He will be sorely missed. His acting as well as his logic was impeccable.
Don’t get me wrong, I’m glad to hear that Congress members will skip Netanyahu’s speech no matter what reason they offer. Here are some of them:
It’s too close to Netanyahu’s election. (That doesn’t persuade me. If we had fair, open, publicly funded, un-gerrymandered, verifiably counted elections, then “politics” wouldn’t be a dirty word and we would want politicians to show themselves doing things to try to please us before, during, and after elections. I want them acting that way now, even with our broken system. I don’t want the U.S. interfering in Israeli elections, but allowing a speech is hardly the same as backing coups in Ukraine and Venezuela or giving Israel billions of dollars worth of weapons every year.)
The Speaker didn’t ask the President. (This is likely the big reason that Democrats are promising to skip the speech. I’m actually amazed more of them haven’t made that promise. Netanyahu seemed to me to miss the extent to which the United States has become a term-limited monarchy. Congress typically wants to pass the buck on wars to the President. The President typically controls one of the two parties quite tightly. But do I actually care that Congress didn’t consult the President? Hell no! Imagine if, during the run-up to the 2003 attack on Iraq, Congress had offered a joint-session microphone to El Baradei or Sarkozy or Putin or, indeed, Hussein to denounce all the bogus claims about WMDs in Iraq? Would you have been outraged by the impoliteness toward President Bush or delighted that a million people might not get killed for no damn reason?)

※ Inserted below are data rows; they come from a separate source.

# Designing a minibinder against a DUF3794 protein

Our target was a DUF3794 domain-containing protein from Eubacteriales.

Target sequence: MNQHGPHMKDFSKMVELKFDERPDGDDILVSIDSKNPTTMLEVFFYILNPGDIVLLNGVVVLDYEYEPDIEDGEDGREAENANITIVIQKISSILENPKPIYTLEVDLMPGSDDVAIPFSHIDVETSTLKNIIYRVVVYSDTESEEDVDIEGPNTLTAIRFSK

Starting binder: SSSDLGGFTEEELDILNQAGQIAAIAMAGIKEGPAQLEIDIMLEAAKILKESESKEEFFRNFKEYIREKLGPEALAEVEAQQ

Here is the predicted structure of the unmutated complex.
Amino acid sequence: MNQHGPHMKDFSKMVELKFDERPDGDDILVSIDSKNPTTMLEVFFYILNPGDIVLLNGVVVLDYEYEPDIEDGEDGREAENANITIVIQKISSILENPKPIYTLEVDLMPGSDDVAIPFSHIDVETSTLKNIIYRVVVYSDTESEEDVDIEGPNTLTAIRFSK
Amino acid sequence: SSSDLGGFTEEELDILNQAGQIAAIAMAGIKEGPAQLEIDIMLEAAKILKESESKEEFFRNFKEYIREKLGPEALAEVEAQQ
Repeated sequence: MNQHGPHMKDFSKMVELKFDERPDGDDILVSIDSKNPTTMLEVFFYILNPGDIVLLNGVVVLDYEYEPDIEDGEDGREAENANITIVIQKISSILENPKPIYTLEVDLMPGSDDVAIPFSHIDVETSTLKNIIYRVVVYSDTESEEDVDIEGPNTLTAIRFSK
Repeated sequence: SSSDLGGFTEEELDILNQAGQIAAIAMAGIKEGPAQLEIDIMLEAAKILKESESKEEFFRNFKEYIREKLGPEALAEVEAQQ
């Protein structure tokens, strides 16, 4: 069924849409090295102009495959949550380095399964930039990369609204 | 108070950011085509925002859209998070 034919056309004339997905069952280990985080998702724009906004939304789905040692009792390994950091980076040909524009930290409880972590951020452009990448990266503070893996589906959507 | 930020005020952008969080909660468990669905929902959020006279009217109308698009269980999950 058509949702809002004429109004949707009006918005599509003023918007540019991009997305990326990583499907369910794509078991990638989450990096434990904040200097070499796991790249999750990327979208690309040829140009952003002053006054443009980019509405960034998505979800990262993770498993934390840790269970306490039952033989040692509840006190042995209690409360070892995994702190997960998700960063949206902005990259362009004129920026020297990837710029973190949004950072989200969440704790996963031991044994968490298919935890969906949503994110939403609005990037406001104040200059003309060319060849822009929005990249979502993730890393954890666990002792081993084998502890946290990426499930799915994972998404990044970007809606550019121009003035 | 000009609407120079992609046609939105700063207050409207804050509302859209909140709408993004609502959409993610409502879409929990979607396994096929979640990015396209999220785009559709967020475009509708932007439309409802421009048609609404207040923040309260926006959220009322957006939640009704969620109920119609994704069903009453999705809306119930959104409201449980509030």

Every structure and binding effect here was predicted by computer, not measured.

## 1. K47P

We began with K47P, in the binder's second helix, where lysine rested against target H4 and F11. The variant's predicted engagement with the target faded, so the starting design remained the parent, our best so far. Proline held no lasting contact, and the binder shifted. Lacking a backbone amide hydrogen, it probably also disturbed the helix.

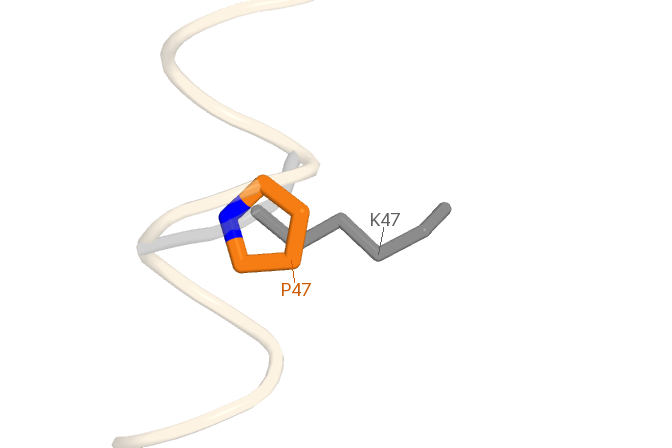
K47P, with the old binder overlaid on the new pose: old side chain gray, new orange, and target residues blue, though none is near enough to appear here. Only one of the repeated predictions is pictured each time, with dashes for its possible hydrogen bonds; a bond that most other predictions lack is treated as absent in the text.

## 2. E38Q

These kinds of reasons do have a practical weakness: they lead to calls for postponing the speech, rather than canceling it. Some other reasons have more serious flaws.

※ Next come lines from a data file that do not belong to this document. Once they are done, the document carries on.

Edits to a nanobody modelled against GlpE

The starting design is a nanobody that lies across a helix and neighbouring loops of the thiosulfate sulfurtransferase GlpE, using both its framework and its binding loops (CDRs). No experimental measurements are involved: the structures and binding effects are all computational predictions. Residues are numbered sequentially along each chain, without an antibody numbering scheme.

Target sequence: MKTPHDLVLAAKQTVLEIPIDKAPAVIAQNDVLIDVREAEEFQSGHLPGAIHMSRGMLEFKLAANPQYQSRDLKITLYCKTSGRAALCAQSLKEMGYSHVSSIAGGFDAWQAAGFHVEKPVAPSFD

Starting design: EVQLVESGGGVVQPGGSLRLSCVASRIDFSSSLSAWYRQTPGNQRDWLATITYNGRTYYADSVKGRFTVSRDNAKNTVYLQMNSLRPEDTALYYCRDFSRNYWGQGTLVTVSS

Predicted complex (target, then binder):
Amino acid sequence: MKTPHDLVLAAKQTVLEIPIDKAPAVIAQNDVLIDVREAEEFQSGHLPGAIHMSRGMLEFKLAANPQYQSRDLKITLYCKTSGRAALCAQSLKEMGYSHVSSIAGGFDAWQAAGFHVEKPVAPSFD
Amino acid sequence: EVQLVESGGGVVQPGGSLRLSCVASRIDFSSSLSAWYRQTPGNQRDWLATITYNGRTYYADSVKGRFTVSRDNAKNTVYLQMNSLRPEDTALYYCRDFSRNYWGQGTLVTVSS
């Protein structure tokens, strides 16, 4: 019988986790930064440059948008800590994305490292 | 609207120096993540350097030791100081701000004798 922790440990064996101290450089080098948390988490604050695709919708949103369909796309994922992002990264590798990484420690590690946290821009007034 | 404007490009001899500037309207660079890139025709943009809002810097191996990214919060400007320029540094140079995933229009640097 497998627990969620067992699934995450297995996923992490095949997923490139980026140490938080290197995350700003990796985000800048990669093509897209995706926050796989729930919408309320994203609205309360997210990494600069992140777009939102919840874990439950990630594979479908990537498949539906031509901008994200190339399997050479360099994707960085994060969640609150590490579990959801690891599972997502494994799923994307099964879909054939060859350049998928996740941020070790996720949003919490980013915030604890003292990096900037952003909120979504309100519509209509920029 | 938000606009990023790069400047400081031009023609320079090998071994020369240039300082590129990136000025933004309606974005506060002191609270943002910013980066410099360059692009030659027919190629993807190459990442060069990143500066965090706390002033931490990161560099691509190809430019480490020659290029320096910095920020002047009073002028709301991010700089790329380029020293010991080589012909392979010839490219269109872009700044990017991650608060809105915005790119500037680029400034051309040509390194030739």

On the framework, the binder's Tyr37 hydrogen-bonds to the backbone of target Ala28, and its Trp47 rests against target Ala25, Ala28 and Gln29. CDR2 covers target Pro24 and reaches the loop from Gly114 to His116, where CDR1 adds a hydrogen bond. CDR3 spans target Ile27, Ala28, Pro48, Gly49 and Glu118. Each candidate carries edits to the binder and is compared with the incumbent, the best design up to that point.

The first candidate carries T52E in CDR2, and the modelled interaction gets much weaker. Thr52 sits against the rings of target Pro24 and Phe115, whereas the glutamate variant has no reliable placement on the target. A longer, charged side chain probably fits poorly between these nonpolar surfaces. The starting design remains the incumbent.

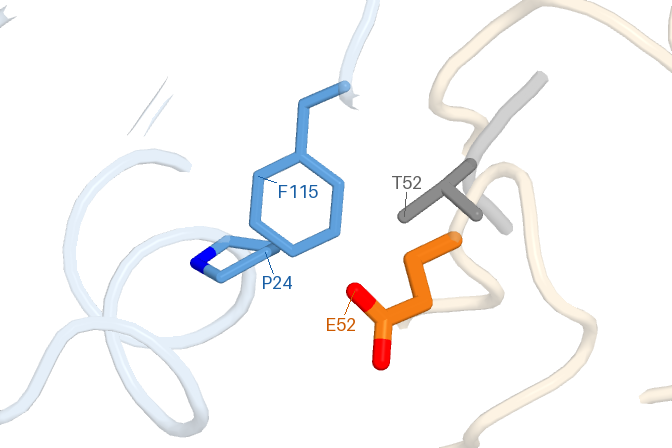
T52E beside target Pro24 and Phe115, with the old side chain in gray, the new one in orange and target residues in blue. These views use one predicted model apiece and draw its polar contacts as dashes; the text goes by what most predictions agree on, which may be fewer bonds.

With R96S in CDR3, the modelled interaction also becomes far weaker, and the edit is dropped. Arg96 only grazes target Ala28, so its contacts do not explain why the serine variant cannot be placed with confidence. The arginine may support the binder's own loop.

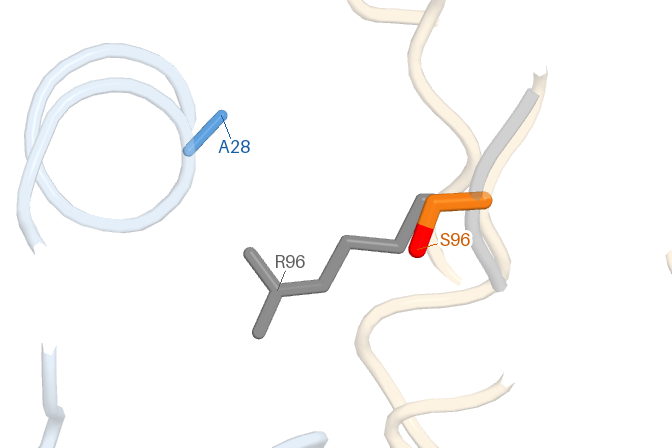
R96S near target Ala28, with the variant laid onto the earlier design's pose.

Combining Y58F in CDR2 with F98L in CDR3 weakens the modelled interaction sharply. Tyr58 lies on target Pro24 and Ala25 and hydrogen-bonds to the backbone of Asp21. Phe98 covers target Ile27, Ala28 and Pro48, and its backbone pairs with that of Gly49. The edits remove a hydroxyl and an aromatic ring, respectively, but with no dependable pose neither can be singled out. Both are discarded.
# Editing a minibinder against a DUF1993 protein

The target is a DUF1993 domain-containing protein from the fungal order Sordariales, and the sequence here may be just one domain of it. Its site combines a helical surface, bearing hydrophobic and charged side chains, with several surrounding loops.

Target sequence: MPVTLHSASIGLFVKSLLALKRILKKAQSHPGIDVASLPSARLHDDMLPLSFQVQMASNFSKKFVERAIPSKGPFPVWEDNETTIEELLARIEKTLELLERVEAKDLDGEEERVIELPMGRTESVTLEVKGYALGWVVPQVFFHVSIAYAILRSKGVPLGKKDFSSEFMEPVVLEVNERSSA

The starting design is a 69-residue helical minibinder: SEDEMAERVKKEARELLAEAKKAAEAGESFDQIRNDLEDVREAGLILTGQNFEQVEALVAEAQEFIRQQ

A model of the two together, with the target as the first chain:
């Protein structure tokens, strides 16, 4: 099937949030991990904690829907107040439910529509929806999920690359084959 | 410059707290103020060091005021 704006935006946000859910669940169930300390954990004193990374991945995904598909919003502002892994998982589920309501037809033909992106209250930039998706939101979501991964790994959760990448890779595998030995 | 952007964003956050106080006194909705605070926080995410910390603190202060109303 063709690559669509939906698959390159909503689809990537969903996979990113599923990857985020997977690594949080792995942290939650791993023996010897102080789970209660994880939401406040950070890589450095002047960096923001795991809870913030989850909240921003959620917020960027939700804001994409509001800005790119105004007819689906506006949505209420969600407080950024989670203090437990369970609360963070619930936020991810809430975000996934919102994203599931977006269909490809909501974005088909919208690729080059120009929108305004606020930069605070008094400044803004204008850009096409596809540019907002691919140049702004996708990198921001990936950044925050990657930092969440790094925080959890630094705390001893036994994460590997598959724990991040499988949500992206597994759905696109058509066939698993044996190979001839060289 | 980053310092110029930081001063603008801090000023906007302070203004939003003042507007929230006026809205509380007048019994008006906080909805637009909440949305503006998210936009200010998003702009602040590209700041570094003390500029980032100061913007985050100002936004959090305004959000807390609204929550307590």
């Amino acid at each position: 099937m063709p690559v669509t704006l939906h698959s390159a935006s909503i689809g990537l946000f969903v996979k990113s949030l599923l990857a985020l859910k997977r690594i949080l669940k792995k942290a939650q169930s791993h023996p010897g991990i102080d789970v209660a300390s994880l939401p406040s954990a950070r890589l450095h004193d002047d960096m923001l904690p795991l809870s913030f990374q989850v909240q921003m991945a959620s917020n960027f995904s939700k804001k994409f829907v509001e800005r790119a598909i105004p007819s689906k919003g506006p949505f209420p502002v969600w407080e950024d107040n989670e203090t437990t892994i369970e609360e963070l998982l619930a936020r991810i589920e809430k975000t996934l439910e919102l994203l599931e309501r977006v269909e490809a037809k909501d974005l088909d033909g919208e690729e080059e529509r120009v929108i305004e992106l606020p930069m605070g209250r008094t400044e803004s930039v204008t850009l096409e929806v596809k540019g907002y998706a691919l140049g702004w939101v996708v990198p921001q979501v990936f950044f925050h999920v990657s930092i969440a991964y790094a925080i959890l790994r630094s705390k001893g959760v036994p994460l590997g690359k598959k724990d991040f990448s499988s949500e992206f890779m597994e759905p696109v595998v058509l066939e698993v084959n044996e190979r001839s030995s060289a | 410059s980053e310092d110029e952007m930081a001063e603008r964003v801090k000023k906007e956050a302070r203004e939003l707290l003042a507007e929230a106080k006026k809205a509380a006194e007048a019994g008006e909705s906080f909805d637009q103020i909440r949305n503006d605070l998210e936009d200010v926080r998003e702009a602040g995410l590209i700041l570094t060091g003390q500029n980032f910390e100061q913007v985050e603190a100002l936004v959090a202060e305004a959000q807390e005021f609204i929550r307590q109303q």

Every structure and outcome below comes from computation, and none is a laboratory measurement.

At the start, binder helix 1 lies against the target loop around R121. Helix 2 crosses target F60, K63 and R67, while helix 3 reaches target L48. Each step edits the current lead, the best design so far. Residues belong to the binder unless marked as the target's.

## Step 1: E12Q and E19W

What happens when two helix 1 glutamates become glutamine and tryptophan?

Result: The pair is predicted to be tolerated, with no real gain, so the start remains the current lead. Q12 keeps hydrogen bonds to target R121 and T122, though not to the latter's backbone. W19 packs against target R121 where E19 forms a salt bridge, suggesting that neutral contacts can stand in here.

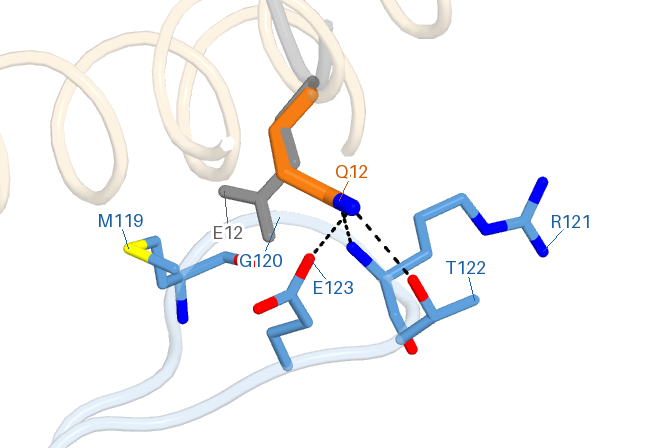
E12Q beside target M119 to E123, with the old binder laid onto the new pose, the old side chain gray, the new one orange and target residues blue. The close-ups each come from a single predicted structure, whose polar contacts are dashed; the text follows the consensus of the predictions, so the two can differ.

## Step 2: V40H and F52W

The speech damages bipartisan U.S. support for Israel. (Really? A slim minority of the President’s party skips the speech for a laundry list of lame excuses and suddenly the United States is going to stop providing all the free weapons and vetoing every attempt at legal accountability for the crimes of the Israeli government? And that would be a bad thing if it actually happened?)
The speech hurts the critical effort of negotiations to keep Iran from getting a nuclear weapon. (This is the worst of the bad reasons. It pushes the false idea that Iran is trying to build a nuclear weapon and threatening to use it. It plays right into Netanyahu’s fantasies of poor helpless nuclear Israel the victim of Iranian aggression. In reality, Iran has not attacked another nation in modern history. If only Israel or the United States could say as much!)
As I said, I’m glad anyone’s skipping the speech for any reason. But I find it deeply disturbing that an enormously important and deeply moral reason to skip the speech is obvious and known to every member of Congress, and while most are acting against it, those acting in accordance with it refuse to articulate it. The reason is this: Netanyahu is coming to spread war propaganda. He told Congress lies about Iraq in 2002 and pushed for a U.S. war. He has been lying, according to leaks this week of his own spies’ information and according to the understanding of the U.S. “intelligence” services, about Iran. It is illegal to spread war propaganda under the International Convention on Civil and Political Rights, to which Israel is a party. Congress is struggling to keep up with the wars President Obama is continuing, launching, and risking. Here’s one war Obama seems not to want, and Congress is bringing in a foreign leader with a record of war lies to give them their marching orders. Meanwhile, an agency of that same foreign government, AIPAC, is holding its big lobby meeting in Washington.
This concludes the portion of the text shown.